Another area of application is vehicular VLC, where the LED headlights and taillights of modern cars have been used in automobile collision prevention systems. In healthcare, VLC-IoT can be applied to transmit medical data through biomedical sensing and data transmission.
Visible Light for 5G and 6G
VLC has attracted attention and is considered a supplementary way for future 5G wireless communications due to the shortage of RF bandwidths in traditional wireless communications. VLC can also be used in sensitive scenarios, such as on aircraft and in manufacturing plants.
Designers of 5G and 6G networks can maximize VLC in support of heterogeneous networks, with a much higher data rate and more robust security. It is envisioned that 6G will integrate air, space and underwater networks with terrestrial networks, though this will present the additional challenge of higher data rates.
Conventional wireless communication techniques cannot address the challenges alone. Thus, the integration of technology such as VLC, whose frequency range of operation lies in the range of 400–800 THz, could work best. This is far greater than conventional radio frequency bandwidths.
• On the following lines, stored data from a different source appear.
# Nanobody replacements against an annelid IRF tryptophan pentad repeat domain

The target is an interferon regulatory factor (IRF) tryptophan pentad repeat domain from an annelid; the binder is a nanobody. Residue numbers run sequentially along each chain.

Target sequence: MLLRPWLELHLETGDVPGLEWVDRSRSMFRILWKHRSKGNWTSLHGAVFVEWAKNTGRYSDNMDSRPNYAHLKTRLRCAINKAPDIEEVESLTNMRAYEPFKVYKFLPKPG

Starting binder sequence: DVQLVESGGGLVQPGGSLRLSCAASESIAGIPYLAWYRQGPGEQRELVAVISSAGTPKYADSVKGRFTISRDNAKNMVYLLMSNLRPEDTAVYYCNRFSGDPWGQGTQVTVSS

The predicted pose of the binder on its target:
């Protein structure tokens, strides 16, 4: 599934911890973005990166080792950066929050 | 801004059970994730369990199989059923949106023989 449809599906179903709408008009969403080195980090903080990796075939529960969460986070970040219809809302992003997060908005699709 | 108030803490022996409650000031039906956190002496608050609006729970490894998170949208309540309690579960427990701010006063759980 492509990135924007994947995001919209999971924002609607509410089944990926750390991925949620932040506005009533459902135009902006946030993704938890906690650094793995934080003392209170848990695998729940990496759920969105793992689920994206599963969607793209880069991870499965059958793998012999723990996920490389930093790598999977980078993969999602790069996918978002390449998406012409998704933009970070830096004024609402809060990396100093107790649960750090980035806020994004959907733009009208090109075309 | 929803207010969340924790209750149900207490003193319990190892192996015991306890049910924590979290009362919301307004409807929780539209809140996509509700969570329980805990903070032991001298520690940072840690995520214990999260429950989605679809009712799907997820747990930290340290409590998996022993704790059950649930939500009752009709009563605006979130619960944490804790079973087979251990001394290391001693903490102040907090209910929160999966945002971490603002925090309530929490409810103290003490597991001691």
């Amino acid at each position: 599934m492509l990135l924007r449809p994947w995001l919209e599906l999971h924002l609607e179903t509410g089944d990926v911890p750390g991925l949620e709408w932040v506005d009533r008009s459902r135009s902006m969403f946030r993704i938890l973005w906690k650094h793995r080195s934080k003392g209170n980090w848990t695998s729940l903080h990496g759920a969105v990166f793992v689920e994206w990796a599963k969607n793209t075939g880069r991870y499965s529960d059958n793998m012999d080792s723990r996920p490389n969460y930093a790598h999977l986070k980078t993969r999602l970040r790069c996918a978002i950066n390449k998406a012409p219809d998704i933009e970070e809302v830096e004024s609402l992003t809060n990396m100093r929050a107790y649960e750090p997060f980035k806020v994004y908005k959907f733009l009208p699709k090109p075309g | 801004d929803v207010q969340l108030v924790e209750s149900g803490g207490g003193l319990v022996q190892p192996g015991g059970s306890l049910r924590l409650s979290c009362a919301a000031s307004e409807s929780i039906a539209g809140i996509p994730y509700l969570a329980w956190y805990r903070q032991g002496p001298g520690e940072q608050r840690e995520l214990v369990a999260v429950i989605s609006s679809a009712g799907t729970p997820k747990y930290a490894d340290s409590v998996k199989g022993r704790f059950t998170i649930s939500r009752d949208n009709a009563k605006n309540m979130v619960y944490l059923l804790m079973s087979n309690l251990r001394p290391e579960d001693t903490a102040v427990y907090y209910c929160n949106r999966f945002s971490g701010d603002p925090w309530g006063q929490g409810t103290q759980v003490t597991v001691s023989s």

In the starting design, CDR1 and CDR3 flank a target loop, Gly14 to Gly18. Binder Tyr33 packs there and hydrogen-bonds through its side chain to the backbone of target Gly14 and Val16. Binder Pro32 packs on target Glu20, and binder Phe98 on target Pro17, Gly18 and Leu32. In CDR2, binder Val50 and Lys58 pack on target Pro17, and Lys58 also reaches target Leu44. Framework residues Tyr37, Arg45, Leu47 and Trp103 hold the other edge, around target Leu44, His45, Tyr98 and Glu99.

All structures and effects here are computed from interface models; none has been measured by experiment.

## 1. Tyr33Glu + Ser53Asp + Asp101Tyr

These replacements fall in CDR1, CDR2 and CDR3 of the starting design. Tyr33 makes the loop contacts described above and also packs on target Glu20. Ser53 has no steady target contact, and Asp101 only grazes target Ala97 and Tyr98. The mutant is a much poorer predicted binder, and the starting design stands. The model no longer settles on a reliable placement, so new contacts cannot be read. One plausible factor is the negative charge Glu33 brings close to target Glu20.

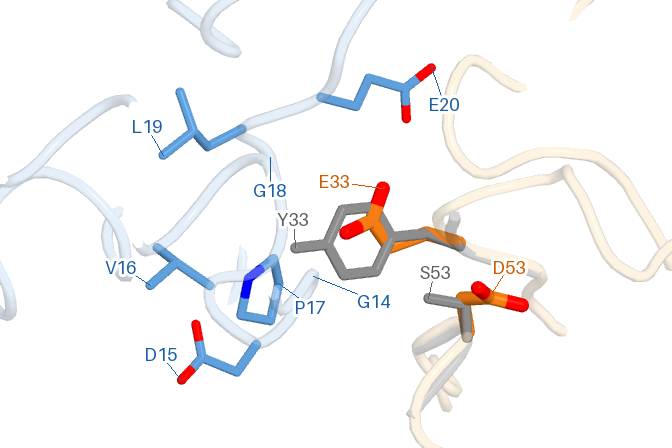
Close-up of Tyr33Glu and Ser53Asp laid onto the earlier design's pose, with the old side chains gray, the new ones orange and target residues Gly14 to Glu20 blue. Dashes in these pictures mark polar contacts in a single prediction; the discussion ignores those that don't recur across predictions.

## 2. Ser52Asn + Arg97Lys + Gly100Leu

With extensive research being carried out on the suitability of VLC for numerous applications, this technology could be one of the frontrunners in playing a larger role in 5G, 6G and beyond.
This wireless version of fiber optics could be a game-changer for connectivity speed, coverage and reliability.
Human Factor
VLC’s unique advantages include high security and privacy, no electromagnetic compatibility issues and support for high-data rates. These can come in handy in the particularly challenging research parameters of communications through biological tissues.
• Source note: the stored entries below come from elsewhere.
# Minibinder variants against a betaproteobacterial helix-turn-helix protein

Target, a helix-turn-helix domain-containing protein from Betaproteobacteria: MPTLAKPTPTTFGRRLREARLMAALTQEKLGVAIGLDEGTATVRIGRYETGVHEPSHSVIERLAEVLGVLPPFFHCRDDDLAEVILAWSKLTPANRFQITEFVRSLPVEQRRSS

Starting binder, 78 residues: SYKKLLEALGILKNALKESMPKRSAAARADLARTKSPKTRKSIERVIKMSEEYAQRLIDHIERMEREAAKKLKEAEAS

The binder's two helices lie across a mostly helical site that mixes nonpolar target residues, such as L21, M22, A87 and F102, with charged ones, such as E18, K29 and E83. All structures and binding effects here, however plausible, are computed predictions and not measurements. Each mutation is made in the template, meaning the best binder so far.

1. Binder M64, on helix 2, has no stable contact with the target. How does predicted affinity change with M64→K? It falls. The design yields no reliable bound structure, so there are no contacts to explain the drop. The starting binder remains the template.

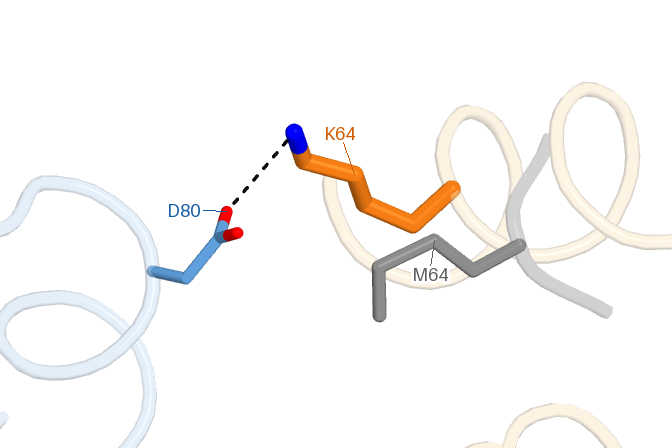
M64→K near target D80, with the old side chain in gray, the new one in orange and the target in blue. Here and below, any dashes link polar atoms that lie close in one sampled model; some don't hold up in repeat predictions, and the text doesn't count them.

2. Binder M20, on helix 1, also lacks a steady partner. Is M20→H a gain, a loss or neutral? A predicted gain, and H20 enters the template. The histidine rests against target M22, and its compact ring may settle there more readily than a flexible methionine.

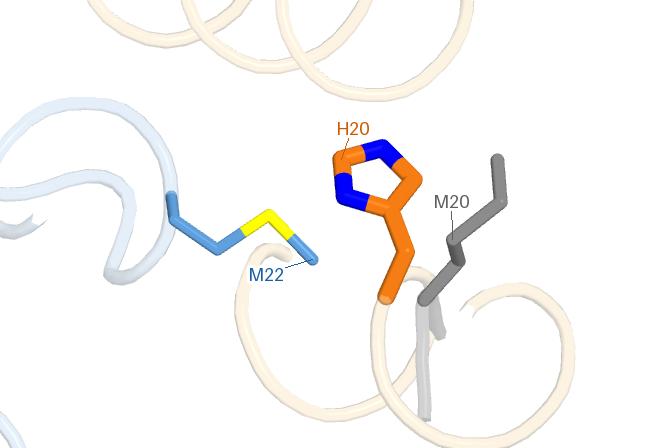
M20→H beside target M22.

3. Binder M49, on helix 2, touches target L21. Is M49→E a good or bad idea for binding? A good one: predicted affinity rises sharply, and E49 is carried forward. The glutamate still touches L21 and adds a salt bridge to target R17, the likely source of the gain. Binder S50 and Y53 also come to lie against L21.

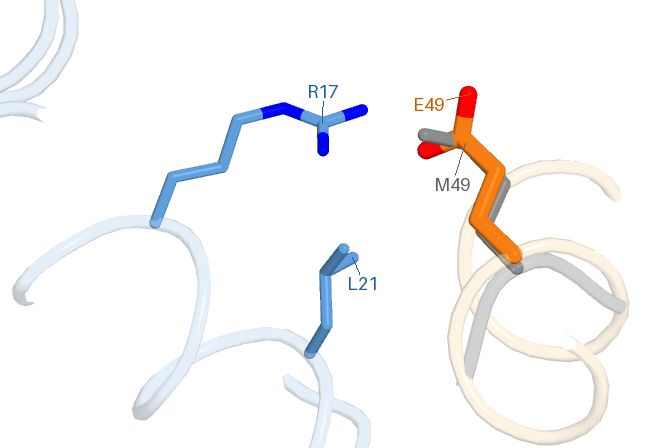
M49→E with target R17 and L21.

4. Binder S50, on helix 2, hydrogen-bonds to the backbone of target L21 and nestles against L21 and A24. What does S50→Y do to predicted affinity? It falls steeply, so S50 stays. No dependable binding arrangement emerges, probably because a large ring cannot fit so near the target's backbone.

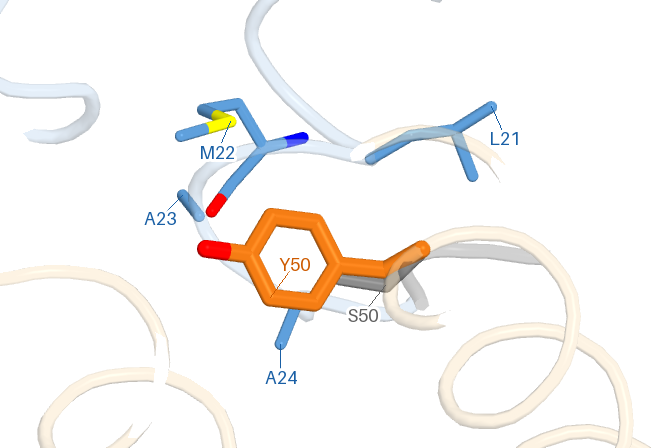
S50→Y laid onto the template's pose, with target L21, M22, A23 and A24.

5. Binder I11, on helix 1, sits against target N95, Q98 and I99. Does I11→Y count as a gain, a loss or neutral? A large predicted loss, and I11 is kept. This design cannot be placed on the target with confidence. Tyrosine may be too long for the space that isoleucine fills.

Katz’s team of researchers has demonstrated how light can be used to convey data to and from in-body devices such as implants. Near-infrared light has been used to transmit data across biological tissues. This medical innovation is yet to become mainstream, as more studies on the short- and long-term implications must be conducted.
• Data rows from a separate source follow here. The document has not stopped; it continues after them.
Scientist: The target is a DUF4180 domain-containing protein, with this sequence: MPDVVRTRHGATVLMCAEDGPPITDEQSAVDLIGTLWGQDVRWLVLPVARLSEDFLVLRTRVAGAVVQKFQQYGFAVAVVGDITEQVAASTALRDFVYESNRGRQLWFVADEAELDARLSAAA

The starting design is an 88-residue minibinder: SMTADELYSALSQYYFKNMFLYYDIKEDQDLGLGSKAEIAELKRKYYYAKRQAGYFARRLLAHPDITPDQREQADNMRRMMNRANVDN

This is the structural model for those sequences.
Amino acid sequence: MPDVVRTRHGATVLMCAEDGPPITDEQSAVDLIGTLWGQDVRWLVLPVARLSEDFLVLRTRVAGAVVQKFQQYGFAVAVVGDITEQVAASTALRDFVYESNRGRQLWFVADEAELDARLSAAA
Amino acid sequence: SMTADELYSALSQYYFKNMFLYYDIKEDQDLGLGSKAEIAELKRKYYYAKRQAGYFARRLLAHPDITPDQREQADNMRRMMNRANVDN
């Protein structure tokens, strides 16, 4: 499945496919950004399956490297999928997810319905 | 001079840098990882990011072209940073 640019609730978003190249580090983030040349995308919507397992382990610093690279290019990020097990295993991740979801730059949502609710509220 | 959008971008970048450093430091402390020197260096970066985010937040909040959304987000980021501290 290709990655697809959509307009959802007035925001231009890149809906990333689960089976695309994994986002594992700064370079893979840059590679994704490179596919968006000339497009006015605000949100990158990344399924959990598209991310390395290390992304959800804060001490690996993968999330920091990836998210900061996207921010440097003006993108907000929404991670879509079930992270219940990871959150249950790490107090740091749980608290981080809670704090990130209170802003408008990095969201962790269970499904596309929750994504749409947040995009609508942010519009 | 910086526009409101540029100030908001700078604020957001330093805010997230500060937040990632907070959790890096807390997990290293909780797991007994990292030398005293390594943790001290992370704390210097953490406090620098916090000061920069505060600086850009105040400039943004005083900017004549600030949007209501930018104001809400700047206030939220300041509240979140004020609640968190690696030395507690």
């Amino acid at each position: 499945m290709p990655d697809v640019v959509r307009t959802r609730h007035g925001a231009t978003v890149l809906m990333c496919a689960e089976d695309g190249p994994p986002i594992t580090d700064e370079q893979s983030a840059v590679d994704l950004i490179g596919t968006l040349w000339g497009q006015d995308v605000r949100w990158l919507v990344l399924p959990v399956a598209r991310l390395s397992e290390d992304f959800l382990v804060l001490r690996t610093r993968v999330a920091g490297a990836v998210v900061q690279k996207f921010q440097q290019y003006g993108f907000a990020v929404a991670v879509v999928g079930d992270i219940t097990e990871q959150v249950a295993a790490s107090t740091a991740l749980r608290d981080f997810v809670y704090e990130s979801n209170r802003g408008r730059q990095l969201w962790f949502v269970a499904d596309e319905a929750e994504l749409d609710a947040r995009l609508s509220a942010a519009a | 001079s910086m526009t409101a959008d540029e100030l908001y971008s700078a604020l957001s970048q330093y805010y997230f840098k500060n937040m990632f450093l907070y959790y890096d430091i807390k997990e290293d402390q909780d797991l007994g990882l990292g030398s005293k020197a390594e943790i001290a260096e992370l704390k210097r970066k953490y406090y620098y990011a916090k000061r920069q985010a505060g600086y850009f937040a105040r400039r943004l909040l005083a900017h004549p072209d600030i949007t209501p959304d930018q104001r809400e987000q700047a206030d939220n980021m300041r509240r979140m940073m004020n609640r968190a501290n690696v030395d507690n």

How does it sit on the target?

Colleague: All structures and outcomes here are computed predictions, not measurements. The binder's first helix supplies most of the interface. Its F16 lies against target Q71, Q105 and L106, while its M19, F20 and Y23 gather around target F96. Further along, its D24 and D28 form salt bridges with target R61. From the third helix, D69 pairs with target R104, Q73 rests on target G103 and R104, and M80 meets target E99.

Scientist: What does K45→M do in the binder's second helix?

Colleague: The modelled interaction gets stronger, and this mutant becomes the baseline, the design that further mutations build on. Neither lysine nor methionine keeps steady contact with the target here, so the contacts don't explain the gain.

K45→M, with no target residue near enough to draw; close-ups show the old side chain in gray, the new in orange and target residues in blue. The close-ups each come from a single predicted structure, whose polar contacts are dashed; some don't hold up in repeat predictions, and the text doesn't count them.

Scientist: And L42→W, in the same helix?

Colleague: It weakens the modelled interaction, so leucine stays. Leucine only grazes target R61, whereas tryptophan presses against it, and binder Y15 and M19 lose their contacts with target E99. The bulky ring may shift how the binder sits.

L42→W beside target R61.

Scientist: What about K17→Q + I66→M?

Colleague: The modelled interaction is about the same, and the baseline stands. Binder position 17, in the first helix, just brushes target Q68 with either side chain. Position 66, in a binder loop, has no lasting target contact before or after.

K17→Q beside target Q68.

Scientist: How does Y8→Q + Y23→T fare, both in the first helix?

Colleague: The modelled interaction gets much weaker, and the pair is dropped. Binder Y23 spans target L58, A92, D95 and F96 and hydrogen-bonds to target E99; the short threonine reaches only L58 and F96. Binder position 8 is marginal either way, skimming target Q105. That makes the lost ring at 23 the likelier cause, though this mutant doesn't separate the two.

Some have also proposed the use of light for very short links (in the range of a few millimeters) for deeply implanted devices as well as between in-body devices. As researchers plan to compare radio and optical communications in biotissues, more extensive measurements must be done to be able to characterize biological tissues as a medium for wireless communications. If effective, this can result in a unique and highly secure light-based system that can be key to carrying out key medical ICT functions.
Additionally, a team of researchers at the University of Massachusetts Amherst has invented a low-cost, innovative way to harvest the waste energy from VLC — which can be used to power wearable devices, or even larger electronics — by using the human body as an antenna.
Scientists based in the US showed that energy harvesting through visible light communications could repurpose waste electromagnetic emissions and turn them into a power source for wearable sensors.
On the trial, humans wore copper coils fashioned into rings and bracelets to collect radio frequency noise produced by solid-state lighting. And the researchers have shown that wearing the metallic collectors amplified the amount of gathered energy tenfold (when compared with a single standalone coil).
As time progresses, VLC is bound to gain more appeal as information will be sent wirelessly by simply turning LEDs on and off.